╭──

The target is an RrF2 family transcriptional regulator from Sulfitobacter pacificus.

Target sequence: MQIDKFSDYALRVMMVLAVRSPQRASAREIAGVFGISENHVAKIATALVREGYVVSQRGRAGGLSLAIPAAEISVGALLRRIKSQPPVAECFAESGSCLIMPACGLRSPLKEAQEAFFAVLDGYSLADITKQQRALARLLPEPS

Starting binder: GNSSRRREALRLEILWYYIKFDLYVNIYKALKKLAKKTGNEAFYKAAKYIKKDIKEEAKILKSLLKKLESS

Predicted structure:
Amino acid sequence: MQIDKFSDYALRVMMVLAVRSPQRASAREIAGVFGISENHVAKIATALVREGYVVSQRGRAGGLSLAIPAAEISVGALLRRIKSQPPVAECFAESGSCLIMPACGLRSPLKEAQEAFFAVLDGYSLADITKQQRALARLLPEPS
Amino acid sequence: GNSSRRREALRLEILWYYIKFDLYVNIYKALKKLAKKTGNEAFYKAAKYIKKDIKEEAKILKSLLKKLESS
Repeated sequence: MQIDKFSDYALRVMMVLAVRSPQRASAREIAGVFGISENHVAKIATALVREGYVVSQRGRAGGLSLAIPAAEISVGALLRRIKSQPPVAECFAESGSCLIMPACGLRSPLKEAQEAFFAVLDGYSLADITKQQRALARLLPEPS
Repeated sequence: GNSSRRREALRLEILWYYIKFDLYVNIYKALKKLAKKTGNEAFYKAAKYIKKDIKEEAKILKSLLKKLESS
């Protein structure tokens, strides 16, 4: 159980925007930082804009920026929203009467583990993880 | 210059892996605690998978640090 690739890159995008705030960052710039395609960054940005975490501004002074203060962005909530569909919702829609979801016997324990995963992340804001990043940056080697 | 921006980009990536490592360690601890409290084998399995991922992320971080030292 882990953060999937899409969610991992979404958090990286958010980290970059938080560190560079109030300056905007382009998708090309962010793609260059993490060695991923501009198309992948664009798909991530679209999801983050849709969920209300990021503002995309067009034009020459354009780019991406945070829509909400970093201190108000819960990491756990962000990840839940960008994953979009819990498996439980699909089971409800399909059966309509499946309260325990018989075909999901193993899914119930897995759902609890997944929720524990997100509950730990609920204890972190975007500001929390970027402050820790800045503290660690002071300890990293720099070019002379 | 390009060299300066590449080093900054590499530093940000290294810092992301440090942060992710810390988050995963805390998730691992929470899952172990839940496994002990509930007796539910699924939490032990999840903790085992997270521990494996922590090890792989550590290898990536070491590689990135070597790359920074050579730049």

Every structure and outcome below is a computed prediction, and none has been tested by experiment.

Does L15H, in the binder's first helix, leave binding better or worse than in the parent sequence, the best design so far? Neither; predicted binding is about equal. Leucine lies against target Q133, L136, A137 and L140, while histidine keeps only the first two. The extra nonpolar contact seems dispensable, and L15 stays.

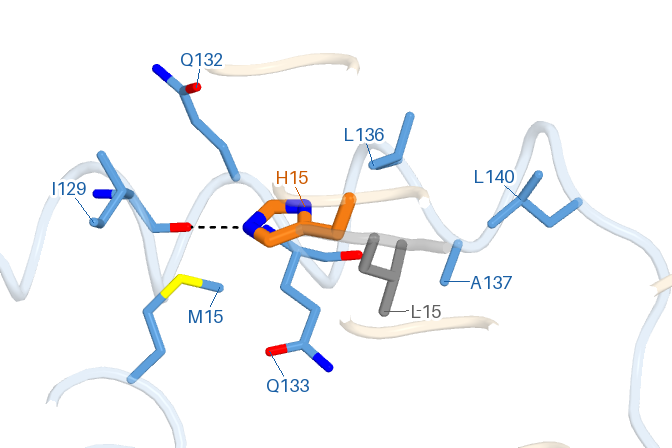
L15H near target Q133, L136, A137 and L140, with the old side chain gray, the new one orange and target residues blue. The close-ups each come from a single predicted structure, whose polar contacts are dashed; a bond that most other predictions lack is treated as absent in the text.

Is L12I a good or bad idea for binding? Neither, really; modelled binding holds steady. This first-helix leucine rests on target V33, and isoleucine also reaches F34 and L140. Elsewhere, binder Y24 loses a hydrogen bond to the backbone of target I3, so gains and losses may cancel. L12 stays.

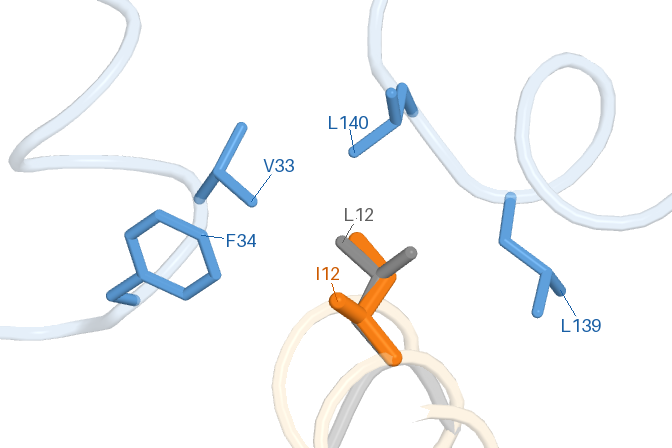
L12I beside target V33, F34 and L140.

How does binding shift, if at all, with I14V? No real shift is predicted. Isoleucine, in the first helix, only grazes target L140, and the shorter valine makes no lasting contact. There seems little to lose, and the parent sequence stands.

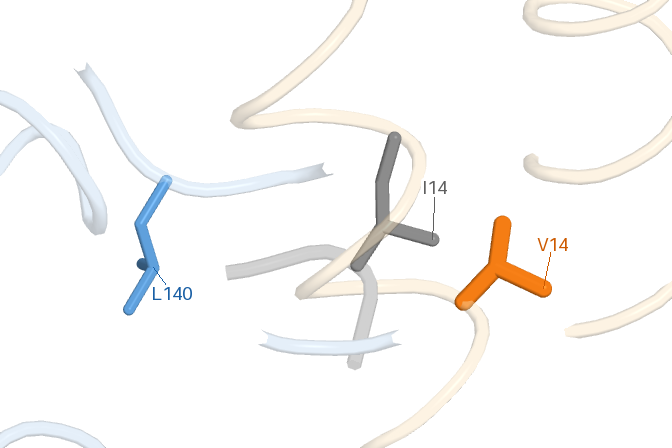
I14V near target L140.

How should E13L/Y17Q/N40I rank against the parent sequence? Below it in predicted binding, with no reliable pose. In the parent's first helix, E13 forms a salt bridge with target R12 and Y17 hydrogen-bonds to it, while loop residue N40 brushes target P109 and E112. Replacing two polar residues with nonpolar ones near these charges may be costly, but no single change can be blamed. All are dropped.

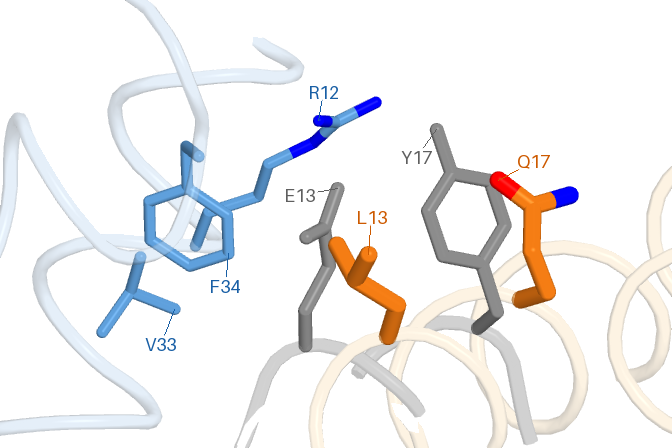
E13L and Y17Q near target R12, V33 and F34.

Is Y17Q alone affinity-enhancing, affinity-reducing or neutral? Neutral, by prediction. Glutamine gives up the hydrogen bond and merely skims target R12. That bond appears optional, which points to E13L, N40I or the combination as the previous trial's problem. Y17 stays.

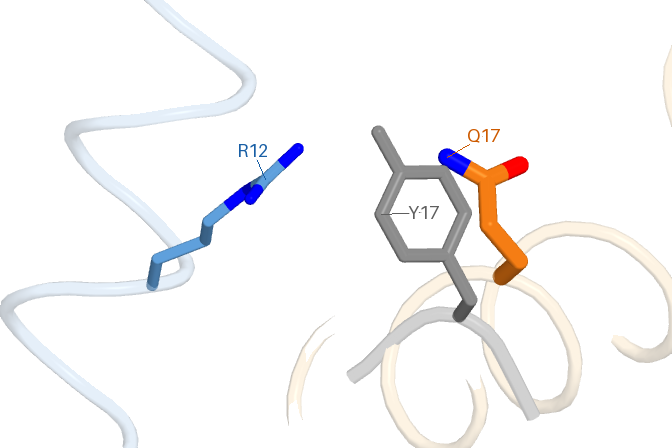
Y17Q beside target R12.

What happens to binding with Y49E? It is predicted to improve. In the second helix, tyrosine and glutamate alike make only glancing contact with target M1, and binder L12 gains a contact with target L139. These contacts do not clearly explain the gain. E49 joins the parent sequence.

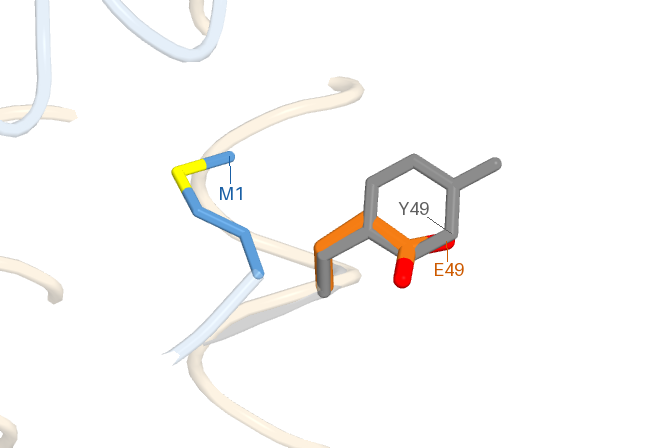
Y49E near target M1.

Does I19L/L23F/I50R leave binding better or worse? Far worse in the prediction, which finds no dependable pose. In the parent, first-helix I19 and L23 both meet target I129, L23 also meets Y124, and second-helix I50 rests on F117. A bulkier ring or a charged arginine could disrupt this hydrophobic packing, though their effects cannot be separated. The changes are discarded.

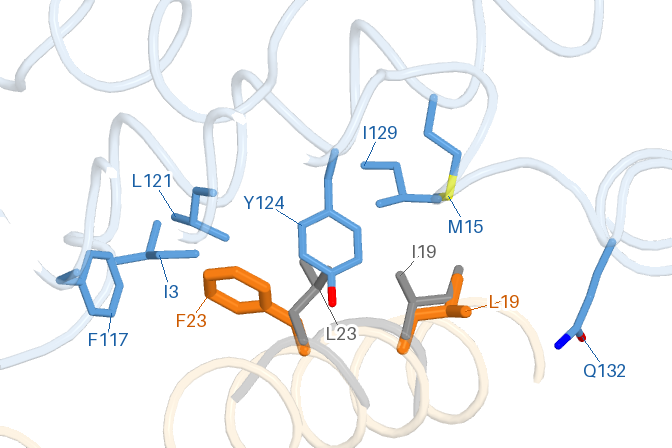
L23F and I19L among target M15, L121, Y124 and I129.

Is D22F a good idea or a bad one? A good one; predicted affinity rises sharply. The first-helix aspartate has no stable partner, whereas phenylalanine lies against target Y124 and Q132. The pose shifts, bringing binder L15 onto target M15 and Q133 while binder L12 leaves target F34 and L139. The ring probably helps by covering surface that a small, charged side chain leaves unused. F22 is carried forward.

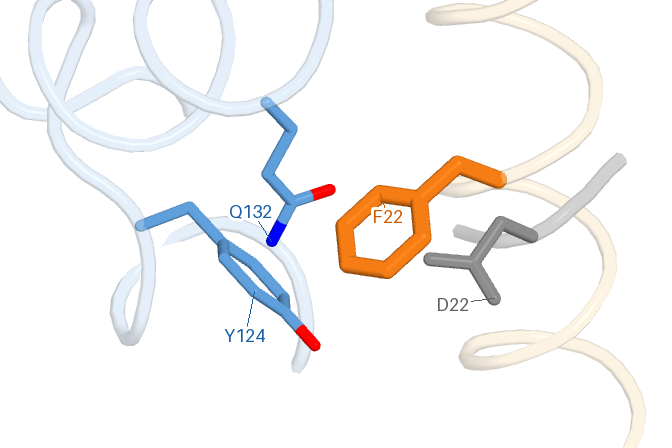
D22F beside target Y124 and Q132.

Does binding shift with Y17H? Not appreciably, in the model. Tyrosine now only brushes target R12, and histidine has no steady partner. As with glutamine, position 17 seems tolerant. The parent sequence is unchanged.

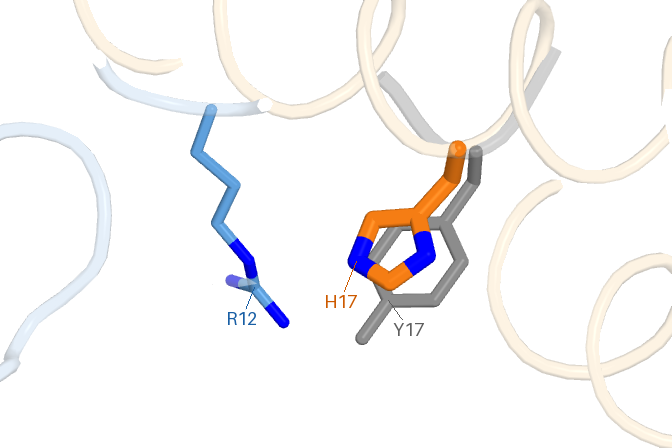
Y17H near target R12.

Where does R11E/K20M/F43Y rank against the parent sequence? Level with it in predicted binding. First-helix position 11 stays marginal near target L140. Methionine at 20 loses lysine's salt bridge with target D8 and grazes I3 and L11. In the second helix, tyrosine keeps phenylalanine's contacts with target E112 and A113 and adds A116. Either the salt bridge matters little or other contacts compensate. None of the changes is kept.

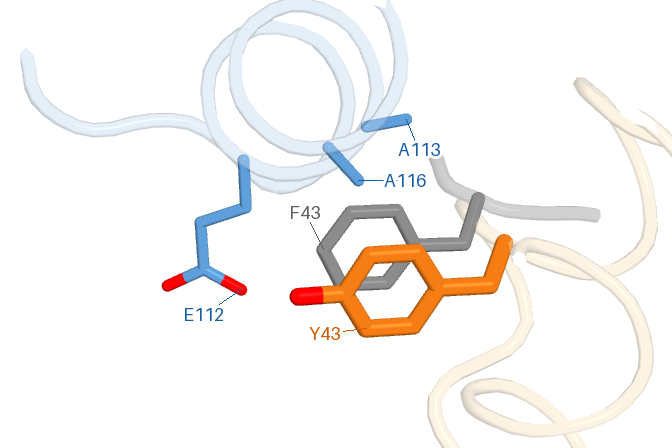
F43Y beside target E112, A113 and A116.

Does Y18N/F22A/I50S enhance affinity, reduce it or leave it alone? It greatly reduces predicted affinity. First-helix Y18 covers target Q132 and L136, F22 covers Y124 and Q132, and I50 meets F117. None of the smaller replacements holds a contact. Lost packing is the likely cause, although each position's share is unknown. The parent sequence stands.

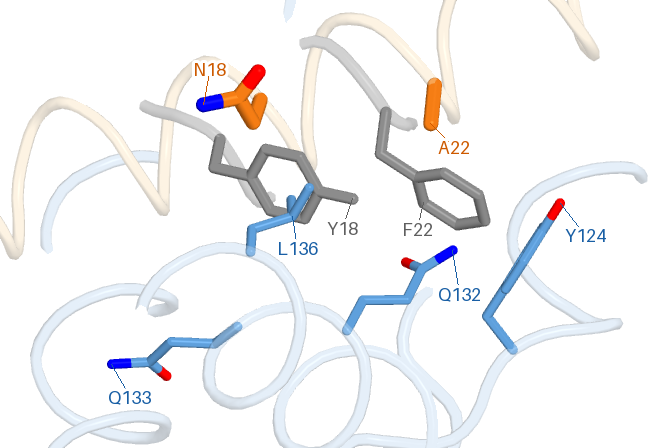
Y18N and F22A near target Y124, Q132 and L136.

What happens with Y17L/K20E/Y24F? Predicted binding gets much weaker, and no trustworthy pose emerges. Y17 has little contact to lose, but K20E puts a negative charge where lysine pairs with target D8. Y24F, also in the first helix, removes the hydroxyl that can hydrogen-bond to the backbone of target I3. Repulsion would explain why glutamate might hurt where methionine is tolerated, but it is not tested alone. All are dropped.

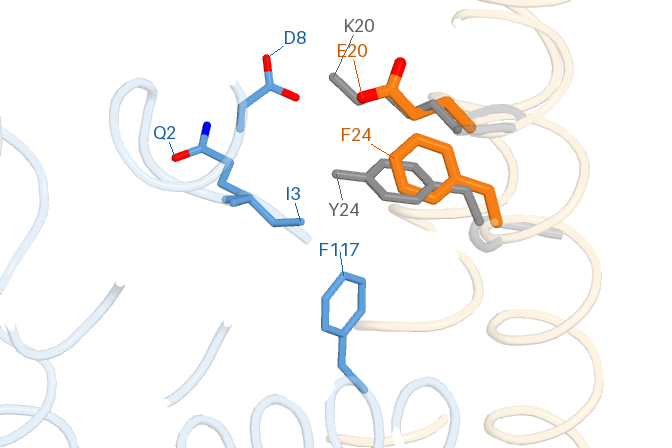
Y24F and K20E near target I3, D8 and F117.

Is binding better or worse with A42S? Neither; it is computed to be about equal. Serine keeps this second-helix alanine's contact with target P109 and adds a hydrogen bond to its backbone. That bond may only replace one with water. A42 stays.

╰──

No pictures should appear in the copy; write out exactly the lines from the one containing "Y18N and F22A" through the end of the material.

Y18N and F22A near target Y124, Q132 and L136.

What happens with Y17L/K20E/Y24F? Predicted binding gets much weaker, and no trustworthy pose emerges. Y17 has little contact to lose, but K20E puts a negative charge where lysine pairs with target D8. Y24F, also in the first helix, removes the hydroxyl that can hydrogen-bond to the backbone of target I3. Repulsion would explain why glutamate might hurt where methionine is tolerated, but it is not tested alone. All are dropped.

Y24F and K20E near target I3, D8 and F117.

Is binding better or worse with A42S? Neither; it is computed to be about equal. Serine keeps this second-helix alanine's contact with target P109 and adds a hydrogen bond to its backbone. That bond may only replace one with water. A42 stays.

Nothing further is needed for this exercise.